The output of VRF contains two parts, the first is the output of the VRF hashing and the second is the proof of correctness. In a unique signature scheme, the signature also contains two parts which are similar to the VRF.

The previous works pointed out the VRF can be obtained via a unique signature, but in general, they have the same outputs, so I am confusing what are the main differences between them? Is there a generic framework of how to construct a VRF from the unique signature? Or we can say, once obtained a unique signature, then we can say it is a VRF?

A signature scheme has the following two functions for a key pair $$(k, K)$$:

• $$\sigma = \operatorname{Sign}_k(m)$$
• $$\mathit{valid?} = \operatorname{Verify}_K(m, \sigma)$$

A VRF has slightly more:

• $$(\sigma, x) = \operatorname{VRF}_k(m)$$
• $$\mathit{valid?} = \operatorname{Verify}_K(m, \sigma, x)$$

Without knowledge of the public key $$K$$ and the signature $$\sigma$$, the VRF output $$x$$ appears to be an independent uniform random bit string for each distinct $$m$$. That is why it is a verifiably pseudorandom function: except for verifiability, it appears to have independent uniform random outputs.

In contrast, for example, RSA-based signatures typically have a per-key distribution that is distinctive enough to deanonymize signers in practice (popular exposition; actually this was RSA-based ciphertexts but the principle is the same).

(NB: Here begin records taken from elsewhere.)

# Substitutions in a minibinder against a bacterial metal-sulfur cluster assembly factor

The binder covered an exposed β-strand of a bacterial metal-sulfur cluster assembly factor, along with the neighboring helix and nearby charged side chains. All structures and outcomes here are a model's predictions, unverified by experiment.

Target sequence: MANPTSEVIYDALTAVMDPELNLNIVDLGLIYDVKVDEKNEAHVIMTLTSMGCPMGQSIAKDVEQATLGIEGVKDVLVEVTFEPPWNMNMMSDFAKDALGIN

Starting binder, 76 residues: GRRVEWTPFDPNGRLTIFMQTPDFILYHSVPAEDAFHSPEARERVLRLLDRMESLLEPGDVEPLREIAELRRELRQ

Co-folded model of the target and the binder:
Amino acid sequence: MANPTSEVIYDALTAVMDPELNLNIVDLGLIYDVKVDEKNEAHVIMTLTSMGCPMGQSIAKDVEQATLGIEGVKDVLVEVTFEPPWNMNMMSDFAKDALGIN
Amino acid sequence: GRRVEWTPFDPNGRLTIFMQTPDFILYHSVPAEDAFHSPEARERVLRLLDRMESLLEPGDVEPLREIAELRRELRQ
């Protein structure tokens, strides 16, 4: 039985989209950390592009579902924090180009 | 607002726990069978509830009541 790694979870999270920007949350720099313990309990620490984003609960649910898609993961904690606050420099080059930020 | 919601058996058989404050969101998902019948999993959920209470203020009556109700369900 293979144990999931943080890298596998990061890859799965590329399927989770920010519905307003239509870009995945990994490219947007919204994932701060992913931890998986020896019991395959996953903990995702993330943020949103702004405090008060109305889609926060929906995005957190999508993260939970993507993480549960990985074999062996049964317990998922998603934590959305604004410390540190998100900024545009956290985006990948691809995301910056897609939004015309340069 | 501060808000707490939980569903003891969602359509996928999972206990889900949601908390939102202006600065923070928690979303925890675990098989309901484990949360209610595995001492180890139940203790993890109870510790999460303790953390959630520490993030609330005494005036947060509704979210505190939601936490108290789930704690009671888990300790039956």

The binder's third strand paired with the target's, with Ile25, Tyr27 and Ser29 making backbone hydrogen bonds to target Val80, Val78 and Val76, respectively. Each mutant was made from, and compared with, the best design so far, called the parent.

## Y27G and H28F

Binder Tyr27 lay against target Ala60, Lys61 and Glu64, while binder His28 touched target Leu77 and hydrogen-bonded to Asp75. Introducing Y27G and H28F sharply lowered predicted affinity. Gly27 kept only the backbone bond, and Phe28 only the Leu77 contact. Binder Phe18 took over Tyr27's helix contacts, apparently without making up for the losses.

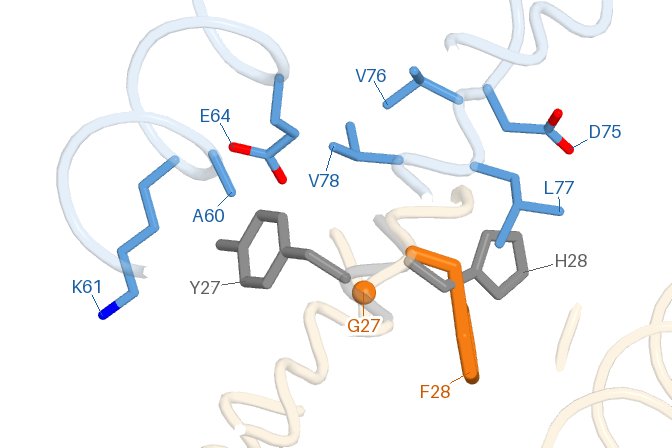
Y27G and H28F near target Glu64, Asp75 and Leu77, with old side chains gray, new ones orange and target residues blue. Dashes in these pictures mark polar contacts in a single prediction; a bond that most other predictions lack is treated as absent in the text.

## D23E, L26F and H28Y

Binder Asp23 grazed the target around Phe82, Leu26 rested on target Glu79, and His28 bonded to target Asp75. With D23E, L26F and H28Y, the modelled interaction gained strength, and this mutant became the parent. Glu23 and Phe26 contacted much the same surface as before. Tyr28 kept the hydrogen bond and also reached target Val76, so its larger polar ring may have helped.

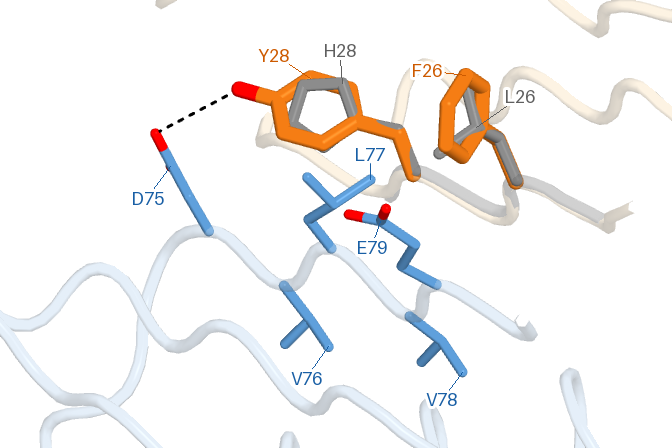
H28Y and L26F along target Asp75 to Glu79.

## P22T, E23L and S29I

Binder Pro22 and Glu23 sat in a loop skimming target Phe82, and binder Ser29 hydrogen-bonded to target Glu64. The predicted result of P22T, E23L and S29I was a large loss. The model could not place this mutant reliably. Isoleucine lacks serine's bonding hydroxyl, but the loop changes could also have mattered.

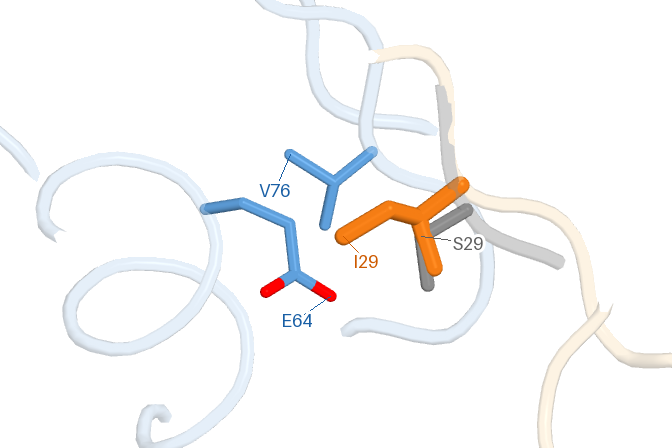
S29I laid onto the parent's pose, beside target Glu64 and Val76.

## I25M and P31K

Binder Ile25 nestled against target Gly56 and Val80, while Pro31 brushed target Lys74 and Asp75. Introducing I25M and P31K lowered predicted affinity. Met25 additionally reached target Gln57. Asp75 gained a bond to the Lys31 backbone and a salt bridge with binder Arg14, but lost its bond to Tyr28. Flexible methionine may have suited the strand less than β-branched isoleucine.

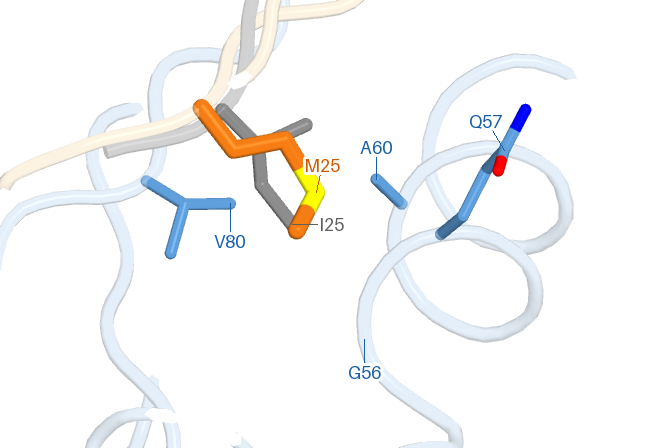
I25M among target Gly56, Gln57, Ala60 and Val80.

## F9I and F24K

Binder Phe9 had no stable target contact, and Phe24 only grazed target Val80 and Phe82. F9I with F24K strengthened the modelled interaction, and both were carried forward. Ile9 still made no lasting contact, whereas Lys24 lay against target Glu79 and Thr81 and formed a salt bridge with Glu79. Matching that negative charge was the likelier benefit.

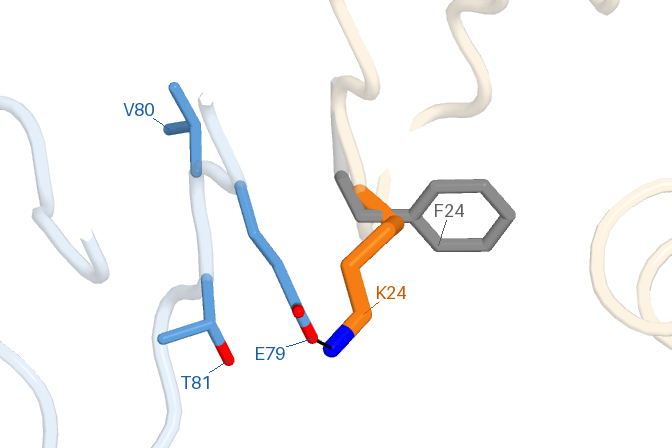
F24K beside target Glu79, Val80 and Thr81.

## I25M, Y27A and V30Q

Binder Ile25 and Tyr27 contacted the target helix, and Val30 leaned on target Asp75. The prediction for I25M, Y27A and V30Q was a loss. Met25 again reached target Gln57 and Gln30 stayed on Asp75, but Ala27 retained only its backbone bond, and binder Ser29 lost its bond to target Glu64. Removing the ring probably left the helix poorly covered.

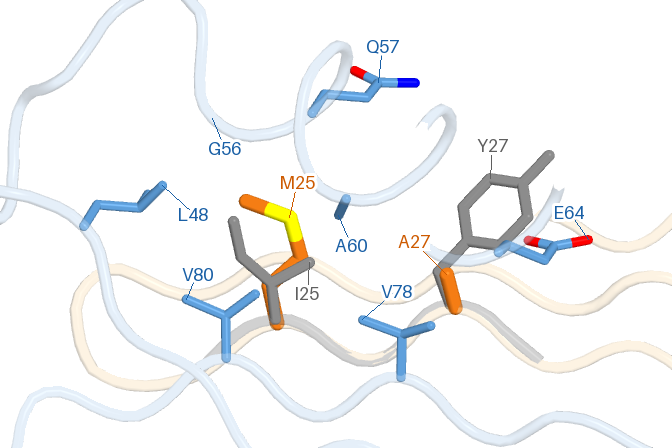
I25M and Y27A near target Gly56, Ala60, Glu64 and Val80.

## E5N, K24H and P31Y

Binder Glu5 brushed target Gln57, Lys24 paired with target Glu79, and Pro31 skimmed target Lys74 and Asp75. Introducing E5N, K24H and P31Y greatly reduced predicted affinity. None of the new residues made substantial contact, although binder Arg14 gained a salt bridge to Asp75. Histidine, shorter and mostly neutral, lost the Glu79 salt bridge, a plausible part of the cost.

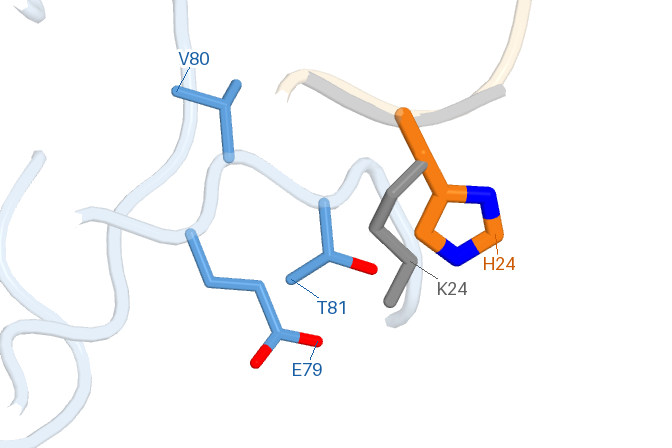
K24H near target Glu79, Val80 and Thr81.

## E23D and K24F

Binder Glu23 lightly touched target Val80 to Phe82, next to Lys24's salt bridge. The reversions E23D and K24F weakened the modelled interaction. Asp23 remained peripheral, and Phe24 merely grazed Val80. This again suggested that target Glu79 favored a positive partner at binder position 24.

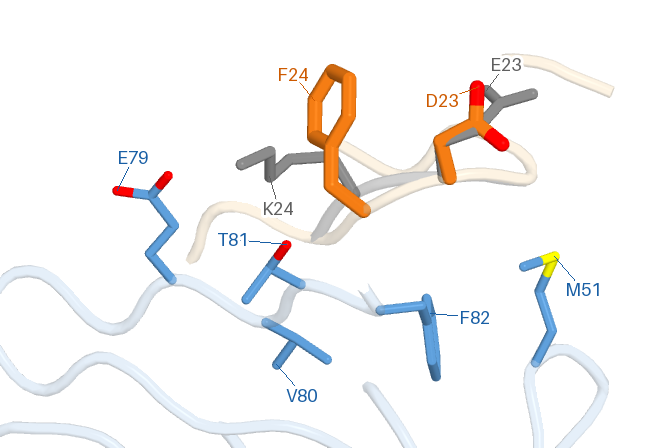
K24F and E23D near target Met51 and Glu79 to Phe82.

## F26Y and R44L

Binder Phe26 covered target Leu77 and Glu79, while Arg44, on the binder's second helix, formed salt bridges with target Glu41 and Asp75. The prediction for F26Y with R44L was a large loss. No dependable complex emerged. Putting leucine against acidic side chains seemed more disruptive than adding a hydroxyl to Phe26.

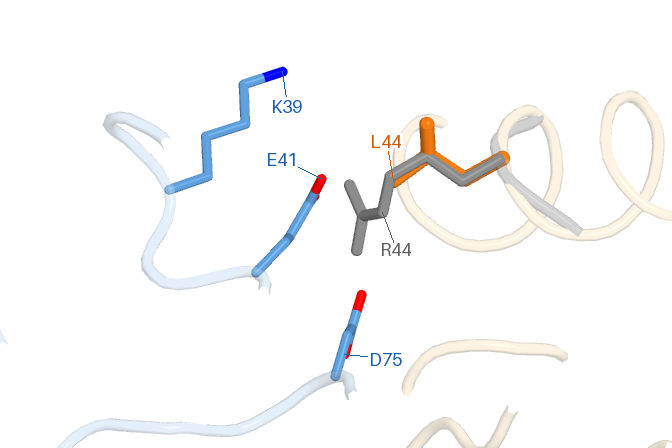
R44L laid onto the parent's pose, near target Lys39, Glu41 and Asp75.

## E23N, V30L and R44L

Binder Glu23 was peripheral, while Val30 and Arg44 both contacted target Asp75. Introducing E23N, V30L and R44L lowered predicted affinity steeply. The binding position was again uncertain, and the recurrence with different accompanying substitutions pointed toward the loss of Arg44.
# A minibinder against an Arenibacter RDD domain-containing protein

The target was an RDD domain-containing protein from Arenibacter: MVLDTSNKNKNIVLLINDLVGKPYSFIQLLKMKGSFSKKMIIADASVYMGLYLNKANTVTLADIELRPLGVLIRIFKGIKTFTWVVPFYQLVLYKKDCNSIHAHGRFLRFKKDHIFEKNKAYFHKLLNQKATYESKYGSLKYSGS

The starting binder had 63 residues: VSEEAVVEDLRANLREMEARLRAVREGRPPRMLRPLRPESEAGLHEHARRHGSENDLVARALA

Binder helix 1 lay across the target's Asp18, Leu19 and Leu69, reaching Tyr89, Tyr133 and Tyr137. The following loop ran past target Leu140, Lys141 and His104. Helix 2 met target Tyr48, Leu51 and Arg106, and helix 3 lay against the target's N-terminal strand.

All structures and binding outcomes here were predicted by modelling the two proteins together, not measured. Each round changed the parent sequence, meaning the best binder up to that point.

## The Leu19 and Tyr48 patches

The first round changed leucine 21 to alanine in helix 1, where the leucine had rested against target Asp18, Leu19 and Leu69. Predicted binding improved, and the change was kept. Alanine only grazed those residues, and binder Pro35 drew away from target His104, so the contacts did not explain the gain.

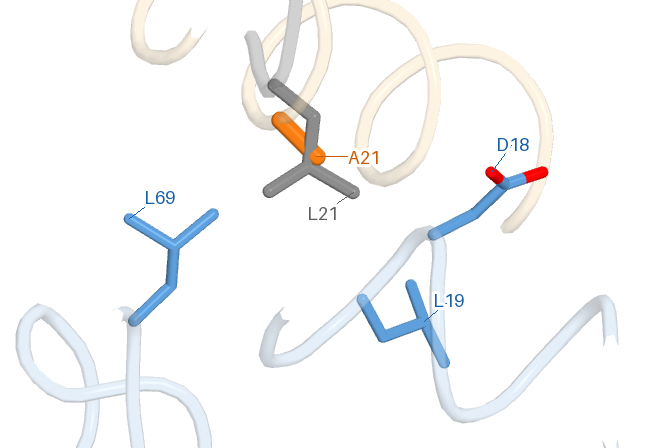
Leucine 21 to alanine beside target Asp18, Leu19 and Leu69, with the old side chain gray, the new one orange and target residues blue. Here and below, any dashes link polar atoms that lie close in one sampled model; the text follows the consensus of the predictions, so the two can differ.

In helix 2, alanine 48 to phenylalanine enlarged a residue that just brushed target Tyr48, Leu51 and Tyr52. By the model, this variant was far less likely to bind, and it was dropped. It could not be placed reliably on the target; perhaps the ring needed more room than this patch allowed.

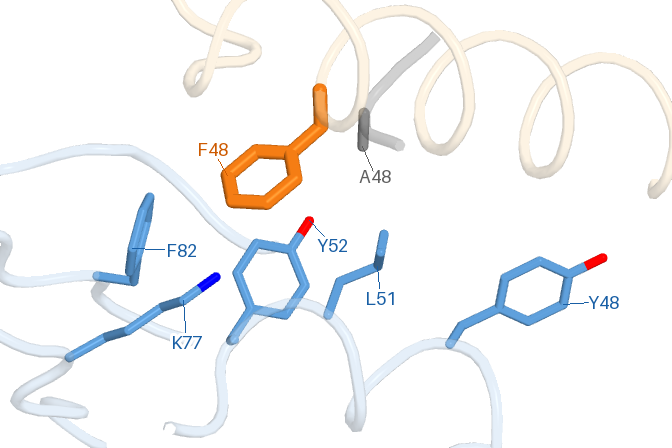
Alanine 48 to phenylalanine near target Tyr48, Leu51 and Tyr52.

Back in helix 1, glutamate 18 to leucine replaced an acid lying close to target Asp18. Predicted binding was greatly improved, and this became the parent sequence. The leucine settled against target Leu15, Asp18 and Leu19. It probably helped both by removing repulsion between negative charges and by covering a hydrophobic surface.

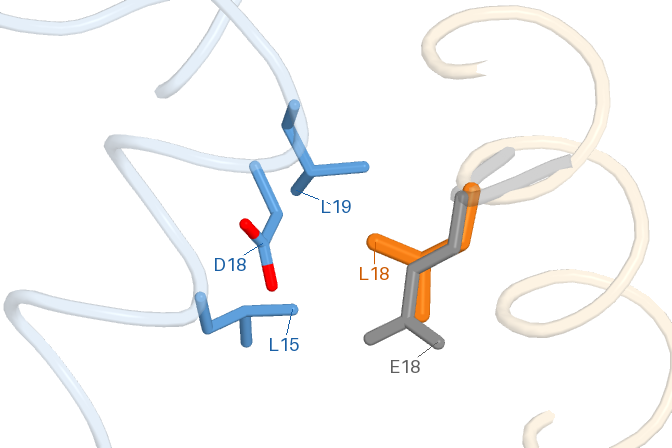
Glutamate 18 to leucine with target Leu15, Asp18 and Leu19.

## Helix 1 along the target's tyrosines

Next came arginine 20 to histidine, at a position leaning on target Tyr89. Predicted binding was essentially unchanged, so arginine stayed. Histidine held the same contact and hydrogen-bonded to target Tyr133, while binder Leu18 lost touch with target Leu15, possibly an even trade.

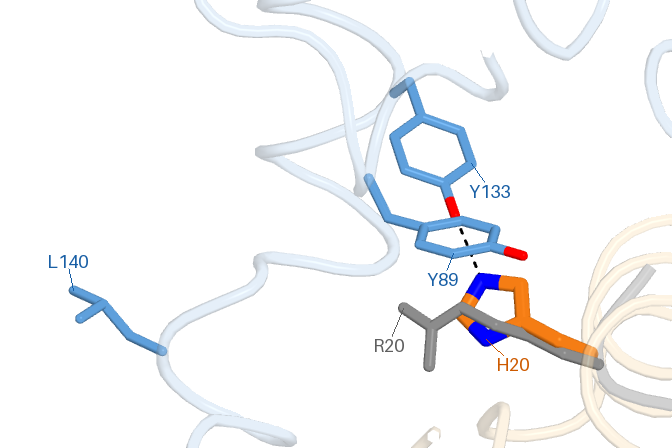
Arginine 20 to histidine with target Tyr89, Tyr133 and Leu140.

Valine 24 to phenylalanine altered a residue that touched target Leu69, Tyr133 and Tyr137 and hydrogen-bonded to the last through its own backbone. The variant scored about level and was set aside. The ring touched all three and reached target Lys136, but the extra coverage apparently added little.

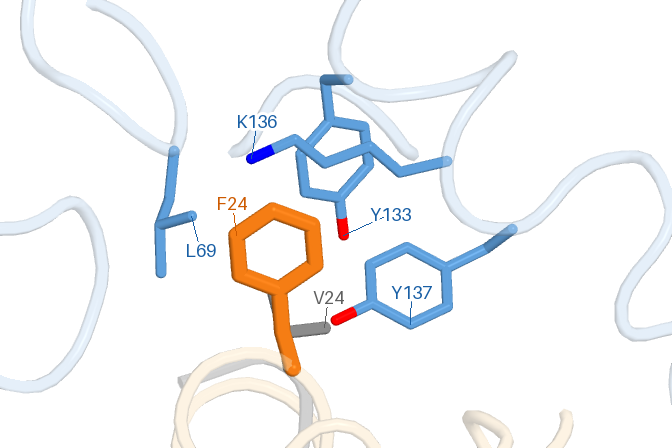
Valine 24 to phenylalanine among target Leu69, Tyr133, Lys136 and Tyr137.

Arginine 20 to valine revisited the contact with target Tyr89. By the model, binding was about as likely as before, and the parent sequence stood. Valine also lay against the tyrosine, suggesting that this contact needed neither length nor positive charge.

While EdDSA signatures do not have a distinctive per-key distribution, they easily distinguished from uniform random bit strings because they encode $$(R, s)$$ where $$R$$ is a point on the curve (only about half of such bit strings will be so) and $$s$$ is an integer below the order of the curve (which is often substantially less than the number of bit strings of the same length).

If there is exactly one $$\sigma$$ for each $$m$$ under any particular public key $$K$$, then we can devise a VRF with the help of a uniform random function $$H$$ as follows:

• $$\operatorname{VRF}_k(m) := (\sigma, H(\sigma))$$, where $$\sigma = \operatorname{Sign}_k(m)$$
• $$\operatorname{Verify}_K(m, \sigma, x) := (\operatorname{Verify}_K(m, \sigma) \mathrel{\text{and}} x \stackrel?= H(\sigma))$$

Choosing, e.g., $$H = \operatorname{SHA-256}$$ makes a practical VRF that is secure against $$H$$-generic adversaries, or ‘secure in the random oracle model’, because without knowledge of the unique $$\sigma$$ for any particular $$m$$, $$H(\sigma)$$ is a uniform random bit string independent of anything else you can compute.